Entries taken from a collection:
[Start of section]

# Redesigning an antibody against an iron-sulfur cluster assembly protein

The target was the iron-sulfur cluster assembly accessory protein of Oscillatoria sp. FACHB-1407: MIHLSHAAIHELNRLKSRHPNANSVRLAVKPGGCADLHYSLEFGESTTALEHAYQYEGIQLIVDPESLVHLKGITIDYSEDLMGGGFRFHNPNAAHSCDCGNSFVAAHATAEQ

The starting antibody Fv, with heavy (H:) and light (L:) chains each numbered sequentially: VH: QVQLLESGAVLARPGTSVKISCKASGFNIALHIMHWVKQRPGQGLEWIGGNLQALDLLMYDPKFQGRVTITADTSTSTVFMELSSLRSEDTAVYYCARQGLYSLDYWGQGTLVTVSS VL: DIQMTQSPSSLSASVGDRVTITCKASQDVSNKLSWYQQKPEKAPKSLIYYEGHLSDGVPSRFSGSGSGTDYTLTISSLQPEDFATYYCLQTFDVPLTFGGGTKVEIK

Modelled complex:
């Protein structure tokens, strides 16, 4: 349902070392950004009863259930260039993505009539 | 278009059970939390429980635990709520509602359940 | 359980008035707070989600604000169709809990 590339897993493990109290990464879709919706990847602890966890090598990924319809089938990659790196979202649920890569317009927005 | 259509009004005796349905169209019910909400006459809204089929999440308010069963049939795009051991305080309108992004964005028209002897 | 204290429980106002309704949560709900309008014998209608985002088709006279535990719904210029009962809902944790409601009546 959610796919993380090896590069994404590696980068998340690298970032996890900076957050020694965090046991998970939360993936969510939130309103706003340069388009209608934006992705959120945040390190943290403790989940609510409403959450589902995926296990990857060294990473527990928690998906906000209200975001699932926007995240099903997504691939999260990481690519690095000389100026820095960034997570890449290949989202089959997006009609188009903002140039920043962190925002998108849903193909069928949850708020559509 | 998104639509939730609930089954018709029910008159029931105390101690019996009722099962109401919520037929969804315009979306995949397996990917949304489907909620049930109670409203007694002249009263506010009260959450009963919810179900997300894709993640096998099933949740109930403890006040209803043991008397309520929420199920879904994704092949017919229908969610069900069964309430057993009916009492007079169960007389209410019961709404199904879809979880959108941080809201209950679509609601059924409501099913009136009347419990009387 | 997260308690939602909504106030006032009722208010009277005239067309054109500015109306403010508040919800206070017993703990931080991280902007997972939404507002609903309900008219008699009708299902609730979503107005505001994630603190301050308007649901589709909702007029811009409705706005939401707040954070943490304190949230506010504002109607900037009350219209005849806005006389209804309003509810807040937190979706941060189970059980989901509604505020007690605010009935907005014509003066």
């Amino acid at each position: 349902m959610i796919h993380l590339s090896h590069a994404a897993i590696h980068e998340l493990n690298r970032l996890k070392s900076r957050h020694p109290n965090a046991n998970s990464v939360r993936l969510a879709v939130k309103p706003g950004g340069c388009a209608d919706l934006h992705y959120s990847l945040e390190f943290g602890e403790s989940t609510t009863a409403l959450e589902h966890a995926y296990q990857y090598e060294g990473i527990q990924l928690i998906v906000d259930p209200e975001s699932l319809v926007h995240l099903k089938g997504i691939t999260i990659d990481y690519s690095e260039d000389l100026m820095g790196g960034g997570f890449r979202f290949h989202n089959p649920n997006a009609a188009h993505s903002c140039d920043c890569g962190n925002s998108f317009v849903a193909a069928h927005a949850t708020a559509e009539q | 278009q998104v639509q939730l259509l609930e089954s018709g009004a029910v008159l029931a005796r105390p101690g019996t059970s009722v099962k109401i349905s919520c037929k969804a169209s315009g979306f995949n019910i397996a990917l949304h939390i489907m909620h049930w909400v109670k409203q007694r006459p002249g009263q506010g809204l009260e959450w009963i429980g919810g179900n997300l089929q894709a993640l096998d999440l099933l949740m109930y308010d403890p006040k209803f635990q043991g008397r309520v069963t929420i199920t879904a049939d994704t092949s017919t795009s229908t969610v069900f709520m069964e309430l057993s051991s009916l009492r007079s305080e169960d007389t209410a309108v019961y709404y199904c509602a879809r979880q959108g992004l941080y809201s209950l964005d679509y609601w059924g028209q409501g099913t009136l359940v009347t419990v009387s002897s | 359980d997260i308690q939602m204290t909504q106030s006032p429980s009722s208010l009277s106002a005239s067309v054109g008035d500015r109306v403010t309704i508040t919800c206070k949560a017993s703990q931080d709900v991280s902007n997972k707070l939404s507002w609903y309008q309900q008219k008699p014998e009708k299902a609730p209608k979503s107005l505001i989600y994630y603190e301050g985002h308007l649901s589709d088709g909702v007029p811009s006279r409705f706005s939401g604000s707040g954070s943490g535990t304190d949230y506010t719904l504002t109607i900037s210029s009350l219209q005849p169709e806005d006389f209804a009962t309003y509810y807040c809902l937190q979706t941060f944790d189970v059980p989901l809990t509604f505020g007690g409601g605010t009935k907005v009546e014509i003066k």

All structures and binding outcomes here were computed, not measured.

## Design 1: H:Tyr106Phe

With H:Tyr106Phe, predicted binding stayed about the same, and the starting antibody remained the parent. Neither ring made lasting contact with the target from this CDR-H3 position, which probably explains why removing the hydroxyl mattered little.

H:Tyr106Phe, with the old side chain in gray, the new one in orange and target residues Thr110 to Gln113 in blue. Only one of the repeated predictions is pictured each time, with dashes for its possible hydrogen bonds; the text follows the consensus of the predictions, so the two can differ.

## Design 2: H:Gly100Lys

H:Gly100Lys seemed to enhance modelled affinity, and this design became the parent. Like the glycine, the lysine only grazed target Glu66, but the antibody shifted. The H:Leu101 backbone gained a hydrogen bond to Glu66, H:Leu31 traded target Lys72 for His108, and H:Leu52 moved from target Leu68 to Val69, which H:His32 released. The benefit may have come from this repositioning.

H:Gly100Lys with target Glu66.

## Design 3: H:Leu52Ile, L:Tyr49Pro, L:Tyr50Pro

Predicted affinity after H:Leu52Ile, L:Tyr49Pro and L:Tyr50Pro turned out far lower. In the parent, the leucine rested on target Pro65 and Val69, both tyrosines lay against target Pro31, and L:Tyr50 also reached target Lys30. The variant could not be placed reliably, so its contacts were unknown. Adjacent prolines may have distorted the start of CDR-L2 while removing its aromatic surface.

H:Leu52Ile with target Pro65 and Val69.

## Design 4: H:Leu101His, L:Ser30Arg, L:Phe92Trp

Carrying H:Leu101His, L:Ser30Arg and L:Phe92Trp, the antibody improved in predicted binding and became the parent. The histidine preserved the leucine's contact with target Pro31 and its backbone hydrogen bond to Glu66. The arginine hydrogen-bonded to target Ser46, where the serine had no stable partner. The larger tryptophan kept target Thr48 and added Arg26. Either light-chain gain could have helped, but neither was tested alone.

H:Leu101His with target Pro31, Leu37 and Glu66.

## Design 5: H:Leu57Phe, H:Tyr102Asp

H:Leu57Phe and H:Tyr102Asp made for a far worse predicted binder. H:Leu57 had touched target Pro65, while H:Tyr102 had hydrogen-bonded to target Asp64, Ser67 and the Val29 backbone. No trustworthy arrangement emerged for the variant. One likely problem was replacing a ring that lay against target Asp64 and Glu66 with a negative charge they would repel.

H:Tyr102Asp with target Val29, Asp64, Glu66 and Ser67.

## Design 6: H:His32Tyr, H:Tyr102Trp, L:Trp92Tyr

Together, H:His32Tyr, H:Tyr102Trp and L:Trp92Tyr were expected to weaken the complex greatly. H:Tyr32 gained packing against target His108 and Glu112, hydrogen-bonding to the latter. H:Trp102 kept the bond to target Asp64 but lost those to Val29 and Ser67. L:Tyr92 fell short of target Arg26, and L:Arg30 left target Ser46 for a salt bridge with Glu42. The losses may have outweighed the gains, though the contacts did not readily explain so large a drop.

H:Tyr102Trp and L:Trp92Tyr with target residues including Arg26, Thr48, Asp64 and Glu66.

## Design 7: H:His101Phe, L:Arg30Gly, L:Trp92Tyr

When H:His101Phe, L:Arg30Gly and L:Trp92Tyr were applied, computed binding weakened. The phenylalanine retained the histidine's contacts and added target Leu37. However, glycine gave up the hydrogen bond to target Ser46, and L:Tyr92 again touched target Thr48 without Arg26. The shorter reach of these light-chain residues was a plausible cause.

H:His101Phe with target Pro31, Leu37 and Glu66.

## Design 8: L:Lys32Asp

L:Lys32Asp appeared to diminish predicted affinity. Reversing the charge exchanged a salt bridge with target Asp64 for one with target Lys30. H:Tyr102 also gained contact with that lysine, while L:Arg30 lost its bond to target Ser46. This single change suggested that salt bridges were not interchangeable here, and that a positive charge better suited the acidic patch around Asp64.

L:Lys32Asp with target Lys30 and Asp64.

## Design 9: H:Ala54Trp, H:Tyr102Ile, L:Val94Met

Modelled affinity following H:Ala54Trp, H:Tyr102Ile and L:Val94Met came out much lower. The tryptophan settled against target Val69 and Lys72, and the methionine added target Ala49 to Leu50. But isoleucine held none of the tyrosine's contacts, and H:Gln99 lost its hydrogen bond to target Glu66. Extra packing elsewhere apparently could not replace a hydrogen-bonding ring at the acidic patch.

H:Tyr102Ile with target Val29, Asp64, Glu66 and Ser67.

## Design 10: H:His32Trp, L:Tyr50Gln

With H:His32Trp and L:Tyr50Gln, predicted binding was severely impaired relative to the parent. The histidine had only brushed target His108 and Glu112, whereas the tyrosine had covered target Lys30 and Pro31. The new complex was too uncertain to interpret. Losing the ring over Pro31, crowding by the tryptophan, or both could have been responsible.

[End of section]

** EXERCISE DIRECTIONS **
Could you retype exactly the lines above, starting at the line that contains "H:Tyr102Ile with target" and ending at the line that contains "## Design 10: H:His32Trp, L:Tyr50Gln", and nothing more?

** EXPECTED ANSWER **
H:Tyr102Ile with target Val29, Asp64, Glu66 and Ser67.

## Design 10: H:His32Trp, L:Tyr50Gln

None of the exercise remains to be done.